Task details — Set down again exactly the lines of the listing below that fall between the line holding "Everything below, structures" and the line holding "In the presence", inclusive.

___ Data provided ___

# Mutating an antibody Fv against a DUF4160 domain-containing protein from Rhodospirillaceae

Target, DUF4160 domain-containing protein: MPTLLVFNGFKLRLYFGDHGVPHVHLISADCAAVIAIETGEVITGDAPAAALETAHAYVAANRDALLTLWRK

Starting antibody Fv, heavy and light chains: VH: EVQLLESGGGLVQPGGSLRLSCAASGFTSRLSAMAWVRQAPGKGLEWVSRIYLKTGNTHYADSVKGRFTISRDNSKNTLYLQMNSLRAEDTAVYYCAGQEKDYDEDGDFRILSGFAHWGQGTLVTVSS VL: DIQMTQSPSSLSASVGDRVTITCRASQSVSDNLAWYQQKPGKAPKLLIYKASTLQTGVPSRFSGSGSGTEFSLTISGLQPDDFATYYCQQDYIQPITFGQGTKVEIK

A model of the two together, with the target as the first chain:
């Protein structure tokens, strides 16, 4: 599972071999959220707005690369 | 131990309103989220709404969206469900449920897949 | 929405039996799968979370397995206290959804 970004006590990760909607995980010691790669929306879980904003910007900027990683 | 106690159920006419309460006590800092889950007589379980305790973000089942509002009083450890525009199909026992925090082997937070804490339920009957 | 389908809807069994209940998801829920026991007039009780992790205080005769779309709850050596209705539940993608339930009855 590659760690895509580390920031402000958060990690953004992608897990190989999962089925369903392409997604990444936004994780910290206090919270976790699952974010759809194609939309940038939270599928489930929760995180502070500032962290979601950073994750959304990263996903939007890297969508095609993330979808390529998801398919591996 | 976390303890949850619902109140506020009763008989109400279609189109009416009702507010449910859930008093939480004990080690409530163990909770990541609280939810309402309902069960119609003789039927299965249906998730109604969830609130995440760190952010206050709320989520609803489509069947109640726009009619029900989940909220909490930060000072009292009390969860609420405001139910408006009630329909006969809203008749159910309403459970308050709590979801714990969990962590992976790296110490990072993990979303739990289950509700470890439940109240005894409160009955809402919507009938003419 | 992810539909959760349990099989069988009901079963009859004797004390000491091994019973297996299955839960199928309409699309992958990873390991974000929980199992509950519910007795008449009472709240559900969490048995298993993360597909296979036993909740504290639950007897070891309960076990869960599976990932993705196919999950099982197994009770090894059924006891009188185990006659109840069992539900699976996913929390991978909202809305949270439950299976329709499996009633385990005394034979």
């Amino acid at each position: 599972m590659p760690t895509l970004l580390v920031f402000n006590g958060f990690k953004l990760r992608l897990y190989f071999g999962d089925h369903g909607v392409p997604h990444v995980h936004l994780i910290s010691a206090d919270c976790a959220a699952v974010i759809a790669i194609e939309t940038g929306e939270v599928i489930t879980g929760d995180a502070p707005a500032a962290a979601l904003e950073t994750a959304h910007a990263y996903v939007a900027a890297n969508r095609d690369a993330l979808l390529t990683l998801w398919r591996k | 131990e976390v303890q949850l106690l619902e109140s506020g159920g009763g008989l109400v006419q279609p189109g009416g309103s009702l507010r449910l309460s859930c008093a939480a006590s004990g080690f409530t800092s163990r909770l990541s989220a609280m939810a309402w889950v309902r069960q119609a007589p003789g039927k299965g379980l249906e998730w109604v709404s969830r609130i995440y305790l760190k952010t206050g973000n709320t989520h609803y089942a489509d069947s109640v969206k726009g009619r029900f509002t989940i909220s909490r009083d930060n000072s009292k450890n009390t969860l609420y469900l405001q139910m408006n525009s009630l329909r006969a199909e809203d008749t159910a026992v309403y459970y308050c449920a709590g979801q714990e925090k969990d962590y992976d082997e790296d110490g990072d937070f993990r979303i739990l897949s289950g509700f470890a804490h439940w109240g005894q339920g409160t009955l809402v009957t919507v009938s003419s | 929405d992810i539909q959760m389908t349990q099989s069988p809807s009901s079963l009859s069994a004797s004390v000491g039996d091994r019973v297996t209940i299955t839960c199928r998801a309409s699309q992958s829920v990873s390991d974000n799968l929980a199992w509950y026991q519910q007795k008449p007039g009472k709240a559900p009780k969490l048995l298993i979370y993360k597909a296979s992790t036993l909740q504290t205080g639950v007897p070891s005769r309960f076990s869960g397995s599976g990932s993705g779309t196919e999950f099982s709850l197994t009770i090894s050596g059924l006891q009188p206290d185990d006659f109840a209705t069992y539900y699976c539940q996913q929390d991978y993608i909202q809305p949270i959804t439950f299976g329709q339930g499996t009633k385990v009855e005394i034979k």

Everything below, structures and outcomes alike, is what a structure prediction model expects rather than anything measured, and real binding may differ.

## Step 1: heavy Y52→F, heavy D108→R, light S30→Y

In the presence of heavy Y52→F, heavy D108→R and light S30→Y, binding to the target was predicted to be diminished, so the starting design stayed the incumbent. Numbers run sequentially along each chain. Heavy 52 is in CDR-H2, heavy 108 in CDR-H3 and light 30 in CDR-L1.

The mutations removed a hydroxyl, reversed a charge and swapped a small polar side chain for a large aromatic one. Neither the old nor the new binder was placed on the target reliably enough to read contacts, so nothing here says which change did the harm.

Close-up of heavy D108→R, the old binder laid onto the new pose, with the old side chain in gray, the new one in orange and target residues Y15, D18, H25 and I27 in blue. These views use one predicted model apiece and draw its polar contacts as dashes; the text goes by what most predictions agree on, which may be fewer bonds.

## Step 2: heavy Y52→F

___

Response to this task —
Everything below, structures and outcomes alike, is what a structure prediction model expects rather than anything measured, and real binding may differ.

## Step 1: heavy Y52→F, heavy D108→R, light S30→Y

In the presence of heavy Y52→F, heavy D108→R and light S30→Y, binding to the target was predicted to be diminished, so the starting design stayed the incumbent. Numbers run sequentially along each chain. Heavy 52 is in CDR-H2, heavy 108 in CDR-H3 and light 30 in CDR-L1.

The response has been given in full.